I mean, I signed up for a flight with Allegiant airlines. Cheap and from an airport that is convenient at both ends of the trip…

 

In less than 12 hours I got 11 emails telling me all about the great deals that were waiting for me. Not about the flight I already had, but new deals waiting for me.

This will likely affect my use of Allegiant in the future. I was a customer already. Now I probably won’t be again. The marketing department apparently thinks that “annoy our new customer until they get angry” is a good strategy to generate more business.

Is this really a viable marketing strategy? Or does it make people (like me) just ignore and unsubscribe?  It’s not like one a month, it is 10 in half a DAY.

 

4 thoughts on “Do they really think that that ad campaign works?
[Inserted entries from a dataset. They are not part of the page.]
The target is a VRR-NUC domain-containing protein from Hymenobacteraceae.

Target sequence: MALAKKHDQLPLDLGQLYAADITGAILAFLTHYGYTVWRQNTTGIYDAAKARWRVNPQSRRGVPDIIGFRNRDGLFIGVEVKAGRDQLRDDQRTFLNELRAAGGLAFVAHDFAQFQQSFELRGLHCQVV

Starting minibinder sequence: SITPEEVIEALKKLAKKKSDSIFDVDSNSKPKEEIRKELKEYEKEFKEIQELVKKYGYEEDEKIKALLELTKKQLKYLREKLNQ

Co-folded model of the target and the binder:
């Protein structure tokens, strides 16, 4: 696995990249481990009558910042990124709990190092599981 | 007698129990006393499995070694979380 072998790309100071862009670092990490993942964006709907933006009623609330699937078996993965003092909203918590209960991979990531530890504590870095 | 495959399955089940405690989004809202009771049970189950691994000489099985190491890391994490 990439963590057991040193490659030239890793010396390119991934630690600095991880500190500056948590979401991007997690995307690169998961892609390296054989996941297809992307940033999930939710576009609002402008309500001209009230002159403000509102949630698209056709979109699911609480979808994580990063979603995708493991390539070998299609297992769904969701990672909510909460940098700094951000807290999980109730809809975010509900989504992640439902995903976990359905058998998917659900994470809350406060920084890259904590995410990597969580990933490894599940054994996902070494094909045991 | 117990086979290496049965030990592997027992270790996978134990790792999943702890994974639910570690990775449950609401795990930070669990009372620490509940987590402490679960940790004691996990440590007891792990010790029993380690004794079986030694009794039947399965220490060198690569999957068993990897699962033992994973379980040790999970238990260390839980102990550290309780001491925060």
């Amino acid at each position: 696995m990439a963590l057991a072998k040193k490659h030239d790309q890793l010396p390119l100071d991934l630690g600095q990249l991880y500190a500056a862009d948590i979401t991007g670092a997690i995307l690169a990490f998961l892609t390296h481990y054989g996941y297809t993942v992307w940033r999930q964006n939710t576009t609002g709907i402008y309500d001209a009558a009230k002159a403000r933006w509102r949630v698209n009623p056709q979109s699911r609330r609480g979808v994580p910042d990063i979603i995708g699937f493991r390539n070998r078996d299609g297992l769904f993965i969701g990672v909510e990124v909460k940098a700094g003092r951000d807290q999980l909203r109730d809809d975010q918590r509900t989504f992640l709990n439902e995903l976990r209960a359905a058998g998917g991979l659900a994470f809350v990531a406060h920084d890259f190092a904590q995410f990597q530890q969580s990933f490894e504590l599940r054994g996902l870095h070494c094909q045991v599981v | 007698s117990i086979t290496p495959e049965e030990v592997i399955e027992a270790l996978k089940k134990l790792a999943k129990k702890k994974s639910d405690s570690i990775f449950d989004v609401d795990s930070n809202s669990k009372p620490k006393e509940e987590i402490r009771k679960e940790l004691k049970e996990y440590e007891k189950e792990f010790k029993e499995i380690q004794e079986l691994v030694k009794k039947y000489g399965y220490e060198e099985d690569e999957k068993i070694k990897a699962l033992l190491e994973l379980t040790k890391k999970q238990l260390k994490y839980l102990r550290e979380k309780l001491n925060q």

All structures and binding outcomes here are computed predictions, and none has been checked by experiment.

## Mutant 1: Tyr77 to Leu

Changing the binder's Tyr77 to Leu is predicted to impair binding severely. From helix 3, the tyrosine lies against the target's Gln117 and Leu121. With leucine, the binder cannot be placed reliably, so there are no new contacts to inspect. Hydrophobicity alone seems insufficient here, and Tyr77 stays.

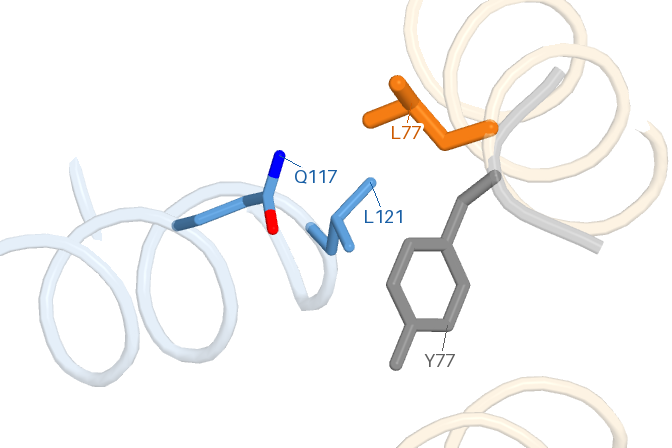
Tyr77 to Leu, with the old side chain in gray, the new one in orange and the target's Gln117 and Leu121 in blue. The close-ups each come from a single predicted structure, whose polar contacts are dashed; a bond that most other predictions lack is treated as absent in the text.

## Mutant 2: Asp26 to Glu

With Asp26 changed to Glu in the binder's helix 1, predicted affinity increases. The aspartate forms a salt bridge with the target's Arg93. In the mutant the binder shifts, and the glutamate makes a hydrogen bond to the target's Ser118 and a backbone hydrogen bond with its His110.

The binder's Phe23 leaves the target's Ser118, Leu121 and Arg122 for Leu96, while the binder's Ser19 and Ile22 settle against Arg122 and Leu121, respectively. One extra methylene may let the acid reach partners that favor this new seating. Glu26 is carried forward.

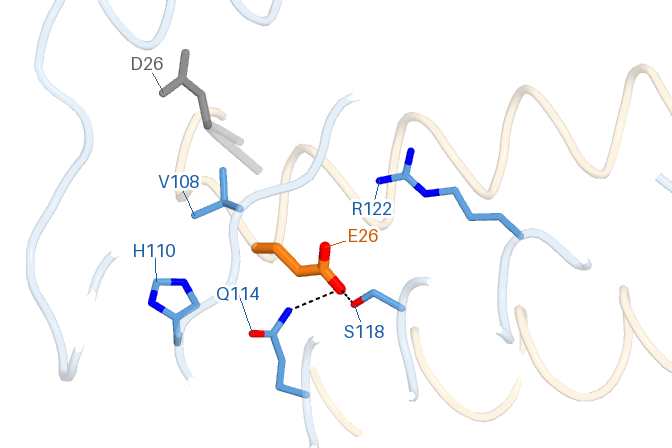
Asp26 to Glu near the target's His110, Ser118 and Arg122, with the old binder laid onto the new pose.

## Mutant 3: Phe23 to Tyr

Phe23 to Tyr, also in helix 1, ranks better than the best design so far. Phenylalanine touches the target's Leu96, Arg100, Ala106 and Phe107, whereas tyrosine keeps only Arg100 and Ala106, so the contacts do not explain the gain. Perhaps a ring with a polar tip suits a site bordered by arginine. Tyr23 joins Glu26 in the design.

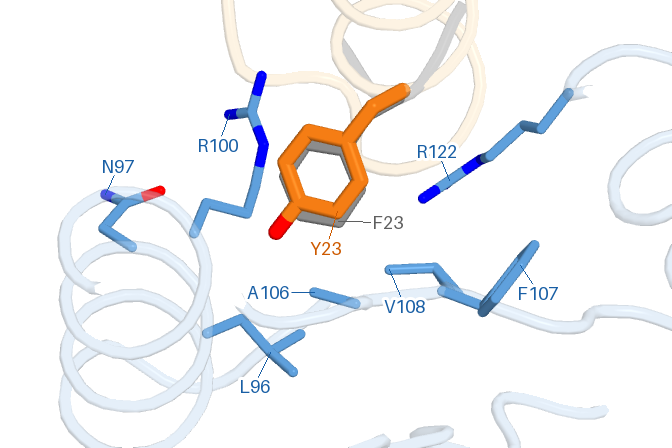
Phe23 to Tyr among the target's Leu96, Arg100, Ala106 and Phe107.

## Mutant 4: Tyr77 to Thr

  1. Yep, desperate for customers so they’re bombing the suckers with ‘deals’… And doing a good job of driving potential customers away.
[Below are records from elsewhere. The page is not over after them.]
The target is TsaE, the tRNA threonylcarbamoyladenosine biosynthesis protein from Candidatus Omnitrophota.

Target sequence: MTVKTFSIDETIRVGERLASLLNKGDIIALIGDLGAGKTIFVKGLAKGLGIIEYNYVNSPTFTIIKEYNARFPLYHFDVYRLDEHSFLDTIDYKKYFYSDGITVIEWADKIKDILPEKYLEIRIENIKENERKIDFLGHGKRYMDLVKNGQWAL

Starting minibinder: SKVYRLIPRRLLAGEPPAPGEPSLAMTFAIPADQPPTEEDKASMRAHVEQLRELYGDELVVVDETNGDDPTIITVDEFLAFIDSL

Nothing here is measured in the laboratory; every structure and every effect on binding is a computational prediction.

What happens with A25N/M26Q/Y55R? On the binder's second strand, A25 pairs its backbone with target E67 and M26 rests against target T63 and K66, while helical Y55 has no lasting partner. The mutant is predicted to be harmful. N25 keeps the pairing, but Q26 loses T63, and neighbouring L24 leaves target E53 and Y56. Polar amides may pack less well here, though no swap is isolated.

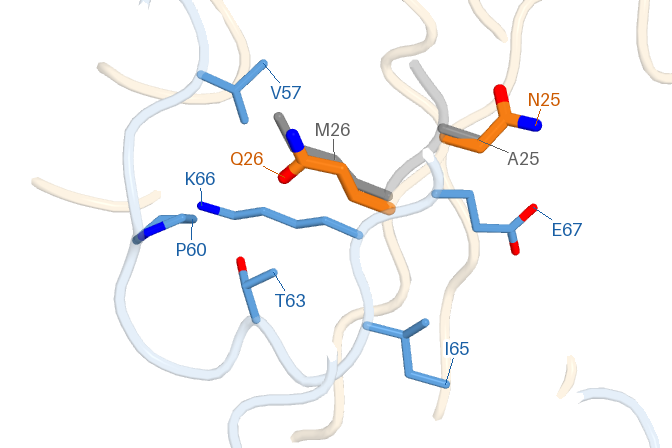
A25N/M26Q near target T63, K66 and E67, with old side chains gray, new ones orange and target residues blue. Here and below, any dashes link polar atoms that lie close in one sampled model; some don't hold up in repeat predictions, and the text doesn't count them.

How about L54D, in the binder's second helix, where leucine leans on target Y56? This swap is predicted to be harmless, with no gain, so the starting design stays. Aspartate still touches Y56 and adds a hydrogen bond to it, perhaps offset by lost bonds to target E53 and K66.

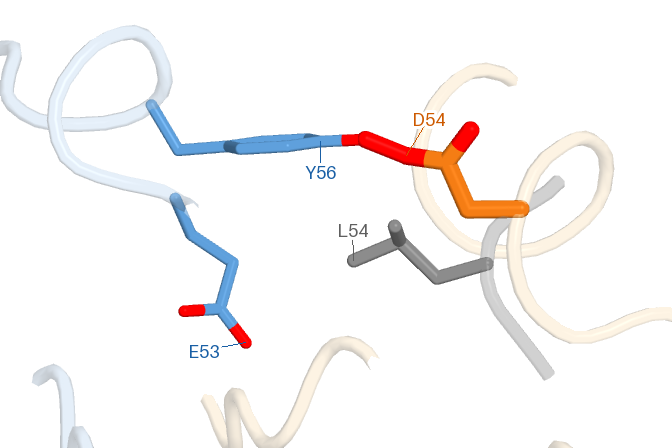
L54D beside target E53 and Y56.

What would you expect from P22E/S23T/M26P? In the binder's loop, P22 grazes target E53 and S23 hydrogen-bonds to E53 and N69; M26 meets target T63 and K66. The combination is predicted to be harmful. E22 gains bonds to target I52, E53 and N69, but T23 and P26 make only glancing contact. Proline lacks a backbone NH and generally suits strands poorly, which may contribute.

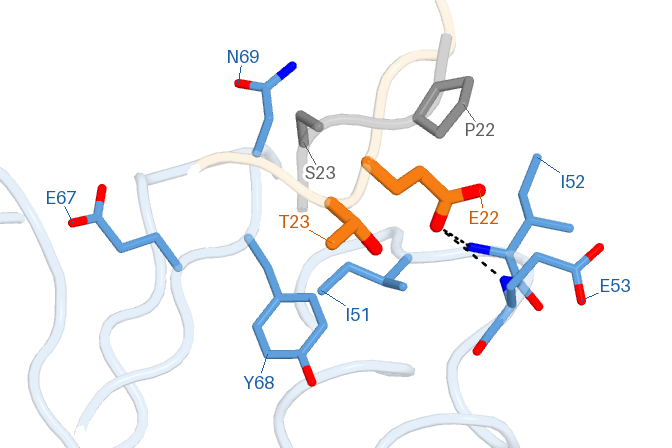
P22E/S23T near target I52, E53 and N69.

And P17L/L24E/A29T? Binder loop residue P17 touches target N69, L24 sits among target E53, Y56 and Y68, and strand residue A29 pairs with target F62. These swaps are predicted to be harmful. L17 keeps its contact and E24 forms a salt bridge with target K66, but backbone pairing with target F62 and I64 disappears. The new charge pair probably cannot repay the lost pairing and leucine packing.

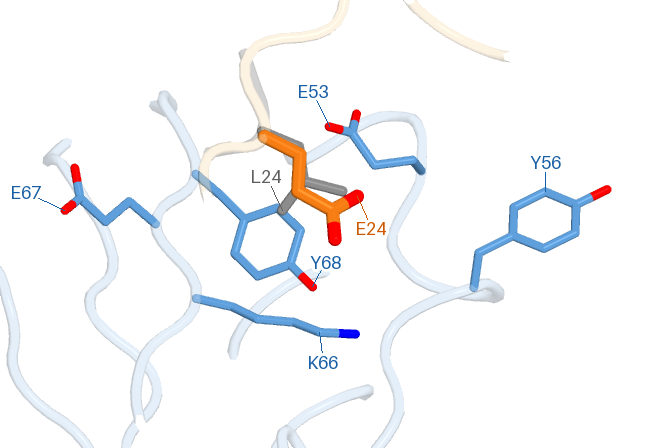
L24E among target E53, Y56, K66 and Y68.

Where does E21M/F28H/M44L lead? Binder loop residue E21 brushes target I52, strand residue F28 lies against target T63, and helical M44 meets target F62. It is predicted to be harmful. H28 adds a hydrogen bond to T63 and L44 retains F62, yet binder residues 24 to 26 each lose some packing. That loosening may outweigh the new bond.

  2. Unsubscribe. Or just delete.
    If that’s their business model, and provide you with the cheap flight you desire, when you desire, what’s the problem?
    I was after a monday-tuesday round trip from a closer airport but they only offer Sunday-thursday. So stuck with a higher cost Alaska. I’m sure they will follow up with their own email deals to thank me also

    • I did unsubscribe. But that is the point. I might not have if I had gotten only one or just one a week.
      11 in 12 hours made me jump straight to “Unsubscribe”.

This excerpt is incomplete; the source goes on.